Hmm My local radio club has been through at least two sets of them. Not only were the 'phazers destroyed, many 100's of dollars of gear fused despite the devices.

Not the story but here is the local radio club SEMARA:

http://semara.org/

The towers are seen in the background.

The back story: The site was once a dump/swamp and there is a defined layer of rusted cans that covers about an acre. The club negotiated in 2000 and is leasing to a cell tower provider the space for the tower. The lease is cell provider dependent and is the source of revenue to operate the club... Thus, membership is free.

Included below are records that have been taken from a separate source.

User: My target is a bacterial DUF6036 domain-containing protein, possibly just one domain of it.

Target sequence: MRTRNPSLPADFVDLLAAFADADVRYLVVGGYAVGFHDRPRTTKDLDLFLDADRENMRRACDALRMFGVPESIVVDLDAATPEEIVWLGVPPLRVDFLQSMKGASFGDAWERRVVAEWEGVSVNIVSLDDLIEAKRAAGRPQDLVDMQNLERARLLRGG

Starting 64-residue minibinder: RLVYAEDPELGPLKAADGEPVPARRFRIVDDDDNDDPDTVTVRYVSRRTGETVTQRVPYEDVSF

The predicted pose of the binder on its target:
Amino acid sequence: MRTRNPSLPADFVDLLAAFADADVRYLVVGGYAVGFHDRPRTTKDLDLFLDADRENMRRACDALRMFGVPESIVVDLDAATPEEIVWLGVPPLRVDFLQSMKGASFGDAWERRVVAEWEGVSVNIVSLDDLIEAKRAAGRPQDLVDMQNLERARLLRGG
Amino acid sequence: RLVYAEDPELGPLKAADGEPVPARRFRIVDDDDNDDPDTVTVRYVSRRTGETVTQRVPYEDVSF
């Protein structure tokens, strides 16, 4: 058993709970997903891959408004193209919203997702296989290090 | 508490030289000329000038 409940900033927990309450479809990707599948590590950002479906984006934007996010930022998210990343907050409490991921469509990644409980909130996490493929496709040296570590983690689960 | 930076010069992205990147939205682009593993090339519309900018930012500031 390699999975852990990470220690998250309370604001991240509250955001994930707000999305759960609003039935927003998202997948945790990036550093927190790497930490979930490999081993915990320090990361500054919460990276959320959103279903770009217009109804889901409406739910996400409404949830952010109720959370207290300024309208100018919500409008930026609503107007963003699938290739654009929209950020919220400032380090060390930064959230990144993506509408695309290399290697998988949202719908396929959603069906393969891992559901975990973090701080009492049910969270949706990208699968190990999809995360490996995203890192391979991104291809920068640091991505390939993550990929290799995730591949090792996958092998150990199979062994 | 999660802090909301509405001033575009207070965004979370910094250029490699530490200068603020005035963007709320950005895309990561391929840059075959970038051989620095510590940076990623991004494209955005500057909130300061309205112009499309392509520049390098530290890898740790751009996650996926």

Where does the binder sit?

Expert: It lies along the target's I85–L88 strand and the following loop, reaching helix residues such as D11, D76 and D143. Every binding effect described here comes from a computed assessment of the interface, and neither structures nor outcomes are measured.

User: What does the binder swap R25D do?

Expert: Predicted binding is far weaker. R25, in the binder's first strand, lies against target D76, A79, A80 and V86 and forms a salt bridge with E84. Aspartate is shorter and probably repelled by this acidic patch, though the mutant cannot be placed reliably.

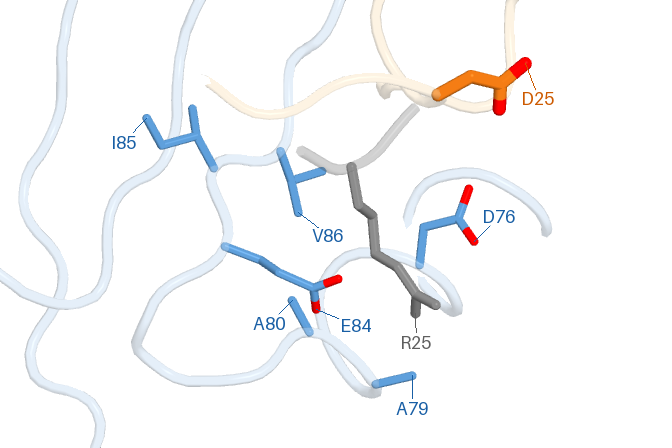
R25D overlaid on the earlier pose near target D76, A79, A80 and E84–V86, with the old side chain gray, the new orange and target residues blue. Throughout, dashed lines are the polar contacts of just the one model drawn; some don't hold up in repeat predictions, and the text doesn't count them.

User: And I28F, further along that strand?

The club has exclusive right to the three top ends of the cell tower for the repeaters. Both the cell tower and the clubs HF tower all communicate via large coax as well as cat-5 in buried steel conduits to/from the buildings. Both tower installations were professionally done so there is a more than ample footing and grounding.

Yep the towers get hit...

Would there be more damage if the Polyphasers were not installed?

It is believed that the extensive damage is not from the hit itself but from a pulse that extends out and induces high voltage in metal objects, both above and below ground.

There are archives that go back many years stored on the web site:

http://semara.org/zerobeat/

FWIR there is info about lightning damage.

Many editions of Zerobeat have been lost to time, no club member can find one to scan.